Example: Free energy surface of Ala3 in water as obtained from a 100 ns MD simulation using PCA, including the (φ,ψ) distribution pertaining to the labeled energy minima:   1. Building the covarience matrix:

`gmx covar` builds and diagonalizes the covariance matrix. Only select the backbone for the calculation as we are interested in motions of the whole protein but not of the sidechains.

``` gmx covar -f md_protein.xtc -s md_protein.tpr ``` (Selection: "Backbone")

which produces the files `eigenvec.trr` and `eigenval.xvg`. By diagonalizing σ, we obtain 3N eigenvectors vi (dimension is still 3N) and eigenvalues λi. These eigenvectors can be our new basis. Think of our previous conformational space as a 3N-dimensional cube, where all our little histograms live as clouds of dots. Eigenvector analysis conveniently picks out an axis along which we have the most variation, while relatively little variation along the other axes occurs. This axis is our principal component 1 (PC1) or eigenvector 1, and can have the pleasant side-effect that many of its 3N entries are zeroes. This means that we no longer have to consider ALL atoms in this motion.
The actual purpose is that, if we are lucky, we can explain >50% of the proteins motions with our new, reduced basis. This can be seen in the file `eigenval.xvg`, where the relative size of the motion is listed. Only a very small number of eigenvectors (modes of fluctuation) contributes significantly to the overall motion of the protein.

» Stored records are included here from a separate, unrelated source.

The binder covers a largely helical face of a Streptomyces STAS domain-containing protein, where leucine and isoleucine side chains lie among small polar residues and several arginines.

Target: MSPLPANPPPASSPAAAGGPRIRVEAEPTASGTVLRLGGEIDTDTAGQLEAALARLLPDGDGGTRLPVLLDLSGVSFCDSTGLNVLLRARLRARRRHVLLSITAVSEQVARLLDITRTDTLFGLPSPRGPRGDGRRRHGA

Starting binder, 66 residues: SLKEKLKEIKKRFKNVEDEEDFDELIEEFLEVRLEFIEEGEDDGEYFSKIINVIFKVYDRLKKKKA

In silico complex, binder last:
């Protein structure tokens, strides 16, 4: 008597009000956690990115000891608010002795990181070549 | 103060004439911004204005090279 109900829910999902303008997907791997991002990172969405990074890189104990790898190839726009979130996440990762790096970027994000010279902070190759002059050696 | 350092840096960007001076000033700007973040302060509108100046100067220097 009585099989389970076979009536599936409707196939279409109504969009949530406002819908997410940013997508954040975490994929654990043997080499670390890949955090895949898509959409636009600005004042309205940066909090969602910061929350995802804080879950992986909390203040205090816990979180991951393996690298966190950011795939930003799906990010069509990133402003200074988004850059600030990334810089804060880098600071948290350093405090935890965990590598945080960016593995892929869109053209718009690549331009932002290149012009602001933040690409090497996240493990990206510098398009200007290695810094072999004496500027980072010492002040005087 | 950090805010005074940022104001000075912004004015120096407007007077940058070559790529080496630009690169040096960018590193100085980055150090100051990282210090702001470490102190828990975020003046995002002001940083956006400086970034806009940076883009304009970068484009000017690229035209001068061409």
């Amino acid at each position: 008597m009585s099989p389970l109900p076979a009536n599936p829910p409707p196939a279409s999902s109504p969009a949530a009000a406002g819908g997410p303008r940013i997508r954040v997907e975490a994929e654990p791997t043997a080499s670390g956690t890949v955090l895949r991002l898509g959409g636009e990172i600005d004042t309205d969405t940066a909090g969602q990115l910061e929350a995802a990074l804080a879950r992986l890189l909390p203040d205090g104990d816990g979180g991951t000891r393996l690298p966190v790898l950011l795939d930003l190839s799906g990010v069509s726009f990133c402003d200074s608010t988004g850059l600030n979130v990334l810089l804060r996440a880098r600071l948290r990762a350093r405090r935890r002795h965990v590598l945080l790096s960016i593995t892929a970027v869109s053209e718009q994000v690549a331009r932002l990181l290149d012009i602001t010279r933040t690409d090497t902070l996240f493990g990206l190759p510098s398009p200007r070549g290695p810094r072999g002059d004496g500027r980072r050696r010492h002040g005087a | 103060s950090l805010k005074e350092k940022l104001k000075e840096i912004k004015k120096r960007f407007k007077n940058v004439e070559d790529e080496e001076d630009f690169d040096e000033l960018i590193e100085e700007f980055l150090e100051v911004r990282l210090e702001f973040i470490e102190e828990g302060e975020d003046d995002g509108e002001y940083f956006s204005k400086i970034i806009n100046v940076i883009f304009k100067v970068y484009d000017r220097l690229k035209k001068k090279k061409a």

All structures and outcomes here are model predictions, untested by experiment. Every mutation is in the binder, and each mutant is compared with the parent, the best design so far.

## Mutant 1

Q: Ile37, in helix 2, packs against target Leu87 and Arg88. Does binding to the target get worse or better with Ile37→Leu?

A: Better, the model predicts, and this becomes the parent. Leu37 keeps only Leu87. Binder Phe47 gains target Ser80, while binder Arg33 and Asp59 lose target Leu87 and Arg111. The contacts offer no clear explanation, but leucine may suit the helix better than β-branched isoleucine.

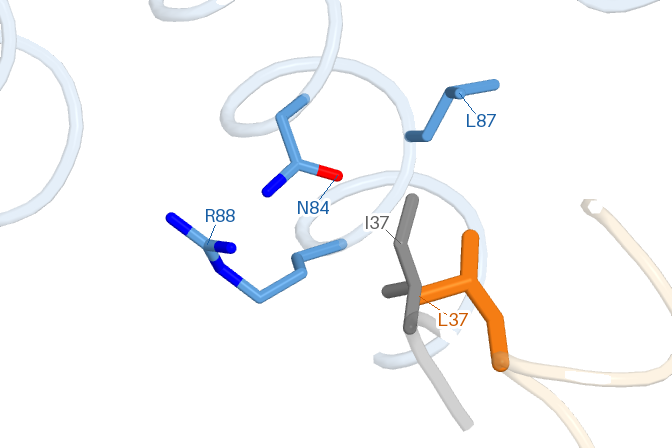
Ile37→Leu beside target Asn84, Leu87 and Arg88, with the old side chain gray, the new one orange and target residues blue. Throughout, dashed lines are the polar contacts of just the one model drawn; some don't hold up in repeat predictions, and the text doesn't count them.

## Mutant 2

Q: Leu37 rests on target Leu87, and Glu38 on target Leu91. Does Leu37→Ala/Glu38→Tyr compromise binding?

2. Extraction of the eigenvalues and illustration of the motion:
To view the most dominant mode (eigenvector 1), use the following command

``` gmx anaeig -v eigenvec.trr -f md_protein.xtc -eig eigenval.xvg -s md_protein.tpr -first 1 -last 1 -nframes 100 -extr ev1.pdb ```
(Selection: Twice "Backbone")

which produces the PDB file `ev1.pdb` containing 100 conformations along eigenvector 1. A similar file `ev2.pdb` can be produced by replacing 1 with 2 in `-first 1` and `-last 1`. For this, GROMACS took our atomic coordinates (as in, a frame of our simulation) and added to it our PC1 vector, in fact, we add 100 fractions of our vector, so that we get snapshots along this principal motion.

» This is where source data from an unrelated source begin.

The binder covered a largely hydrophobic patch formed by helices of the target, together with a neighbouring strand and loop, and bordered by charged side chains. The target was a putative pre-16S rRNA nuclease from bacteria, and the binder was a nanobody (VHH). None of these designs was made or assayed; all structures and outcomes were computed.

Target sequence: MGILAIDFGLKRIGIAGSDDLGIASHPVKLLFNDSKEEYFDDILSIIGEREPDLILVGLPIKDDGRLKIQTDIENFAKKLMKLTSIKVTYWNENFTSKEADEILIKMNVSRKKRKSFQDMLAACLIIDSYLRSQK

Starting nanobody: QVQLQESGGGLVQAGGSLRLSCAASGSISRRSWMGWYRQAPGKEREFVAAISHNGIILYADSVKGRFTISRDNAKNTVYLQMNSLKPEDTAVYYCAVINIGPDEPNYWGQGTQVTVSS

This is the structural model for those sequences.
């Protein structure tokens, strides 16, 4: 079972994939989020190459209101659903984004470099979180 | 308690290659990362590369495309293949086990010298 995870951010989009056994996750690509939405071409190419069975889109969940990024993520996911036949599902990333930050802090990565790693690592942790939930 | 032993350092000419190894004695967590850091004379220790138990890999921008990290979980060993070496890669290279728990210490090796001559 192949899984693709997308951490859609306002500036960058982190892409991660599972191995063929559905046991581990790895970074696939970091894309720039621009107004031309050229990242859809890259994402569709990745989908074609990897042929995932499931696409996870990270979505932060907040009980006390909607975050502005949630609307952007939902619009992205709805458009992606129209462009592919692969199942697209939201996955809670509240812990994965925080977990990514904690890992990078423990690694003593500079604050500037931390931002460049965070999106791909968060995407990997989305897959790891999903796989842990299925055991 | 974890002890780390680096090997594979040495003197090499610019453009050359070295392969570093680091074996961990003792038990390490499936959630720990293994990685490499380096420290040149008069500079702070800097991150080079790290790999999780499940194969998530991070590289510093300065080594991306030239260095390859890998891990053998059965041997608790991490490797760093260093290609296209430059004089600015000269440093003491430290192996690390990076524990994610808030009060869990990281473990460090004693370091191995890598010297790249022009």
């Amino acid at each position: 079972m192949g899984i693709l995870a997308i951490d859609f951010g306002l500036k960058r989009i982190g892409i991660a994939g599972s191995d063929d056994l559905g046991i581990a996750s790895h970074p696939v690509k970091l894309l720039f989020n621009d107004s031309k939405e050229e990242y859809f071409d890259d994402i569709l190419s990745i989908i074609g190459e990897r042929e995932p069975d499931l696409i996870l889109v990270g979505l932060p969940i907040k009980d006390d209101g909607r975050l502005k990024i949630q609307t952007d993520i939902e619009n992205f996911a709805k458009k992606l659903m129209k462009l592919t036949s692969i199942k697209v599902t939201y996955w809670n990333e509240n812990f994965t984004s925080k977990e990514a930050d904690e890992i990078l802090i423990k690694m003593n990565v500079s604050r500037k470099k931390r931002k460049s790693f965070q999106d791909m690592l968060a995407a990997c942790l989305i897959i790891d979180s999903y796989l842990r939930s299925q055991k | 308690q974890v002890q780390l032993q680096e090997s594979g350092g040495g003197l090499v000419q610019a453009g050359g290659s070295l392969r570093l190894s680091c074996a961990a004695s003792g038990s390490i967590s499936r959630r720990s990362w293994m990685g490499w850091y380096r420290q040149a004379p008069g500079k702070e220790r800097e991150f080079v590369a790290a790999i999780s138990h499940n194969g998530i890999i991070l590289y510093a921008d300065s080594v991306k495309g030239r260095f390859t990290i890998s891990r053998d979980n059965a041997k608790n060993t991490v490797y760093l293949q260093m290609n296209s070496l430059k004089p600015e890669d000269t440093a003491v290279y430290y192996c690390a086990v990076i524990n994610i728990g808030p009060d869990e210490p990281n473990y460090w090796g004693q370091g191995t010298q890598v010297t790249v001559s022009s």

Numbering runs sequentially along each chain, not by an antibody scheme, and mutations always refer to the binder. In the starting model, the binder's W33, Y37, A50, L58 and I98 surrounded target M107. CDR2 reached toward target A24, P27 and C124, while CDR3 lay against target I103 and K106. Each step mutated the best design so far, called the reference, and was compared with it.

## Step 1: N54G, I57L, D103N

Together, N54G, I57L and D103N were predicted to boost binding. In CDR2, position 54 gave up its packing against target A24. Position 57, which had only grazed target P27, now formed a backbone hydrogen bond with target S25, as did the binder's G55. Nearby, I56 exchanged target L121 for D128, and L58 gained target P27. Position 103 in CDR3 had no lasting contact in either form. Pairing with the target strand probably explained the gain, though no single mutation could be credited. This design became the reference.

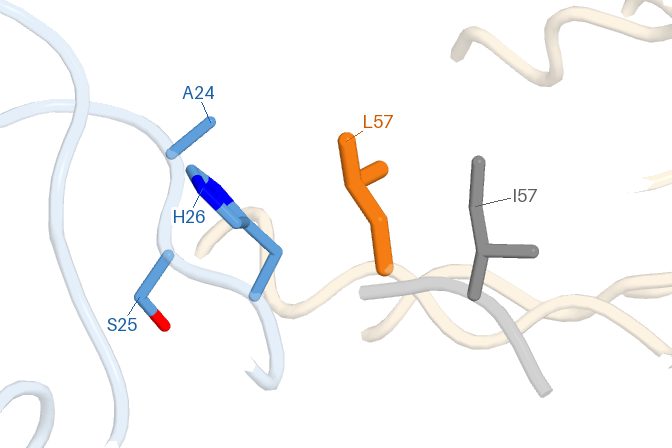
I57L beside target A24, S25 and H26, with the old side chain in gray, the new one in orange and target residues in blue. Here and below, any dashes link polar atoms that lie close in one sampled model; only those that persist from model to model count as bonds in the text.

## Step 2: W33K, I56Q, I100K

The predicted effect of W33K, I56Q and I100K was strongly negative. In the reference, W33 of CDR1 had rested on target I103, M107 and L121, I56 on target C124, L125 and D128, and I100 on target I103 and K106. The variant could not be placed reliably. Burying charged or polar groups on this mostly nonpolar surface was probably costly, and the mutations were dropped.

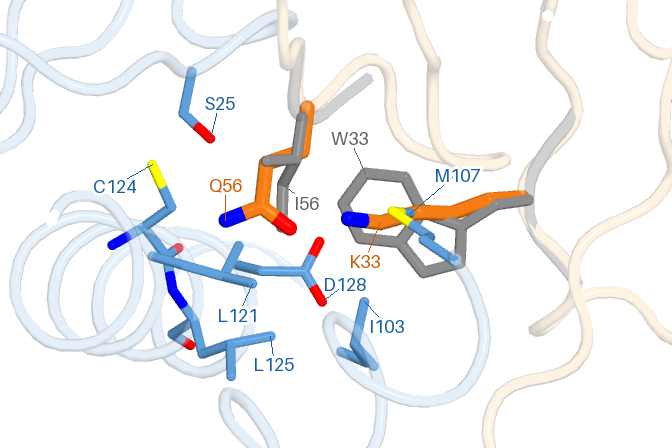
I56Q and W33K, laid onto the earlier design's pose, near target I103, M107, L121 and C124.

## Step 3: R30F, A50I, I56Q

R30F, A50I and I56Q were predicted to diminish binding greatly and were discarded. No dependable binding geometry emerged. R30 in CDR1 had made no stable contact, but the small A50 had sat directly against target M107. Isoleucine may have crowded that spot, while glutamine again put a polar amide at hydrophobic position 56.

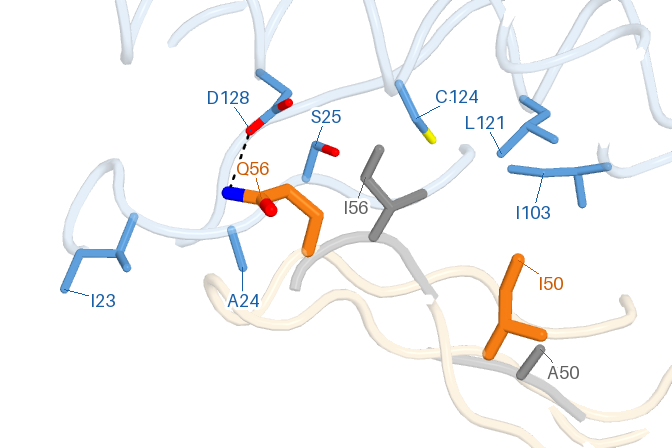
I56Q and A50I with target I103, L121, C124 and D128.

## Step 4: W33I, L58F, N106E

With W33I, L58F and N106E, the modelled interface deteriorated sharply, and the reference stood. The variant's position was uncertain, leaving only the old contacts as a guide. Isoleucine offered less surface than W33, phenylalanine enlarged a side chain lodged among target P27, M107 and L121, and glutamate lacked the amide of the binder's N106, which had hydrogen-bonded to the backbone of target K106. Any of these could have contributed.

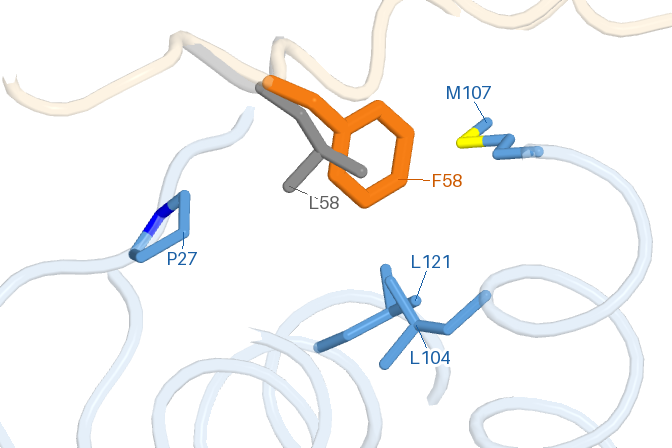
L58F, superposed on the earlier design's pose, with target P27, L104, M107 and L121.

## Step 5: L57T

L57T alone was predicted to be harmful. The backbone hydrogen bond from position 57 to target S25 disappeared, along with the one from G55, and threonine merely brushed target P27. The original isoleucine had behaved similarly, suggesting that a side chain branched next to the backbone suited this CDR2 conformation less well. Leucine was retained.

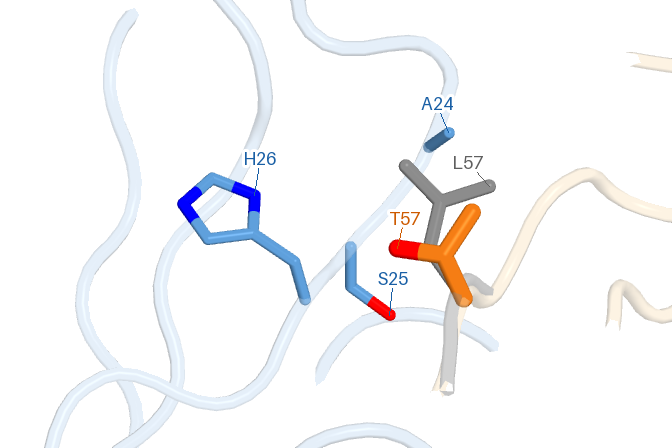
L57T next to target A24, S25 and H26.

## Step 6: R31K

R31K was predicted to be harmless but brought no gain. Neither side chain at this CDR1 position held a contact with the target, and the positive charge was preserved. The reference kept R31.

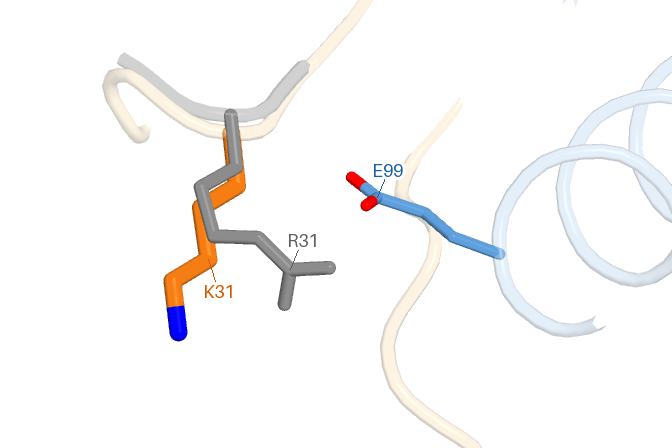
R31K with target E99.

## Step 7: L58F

3. Projection of two eigenvectors:

Moreover, we can also calculate the overlap between the principal components (PCs) and the coordinates of the trajectory with `gmx anaeig`:

``` gmx anaeig -v eigenvec.trr -f md_protein.xtc -eig eigenval.xvg -s md_protein.pdb -first 1 -last 2 -2d 2dproj_ev_1_2.xvg ```
(Selection: Twice "Backbone")

Then, we can now project all the proteins coordinates during the trajectory onto this new axis, resulting in a new histogram. We will do this for the first two principal motions. Since PC1 and PC2 are orthogonal (by definition), this should result in a roughly spherical cloud, meaning the motions are uncorrelated.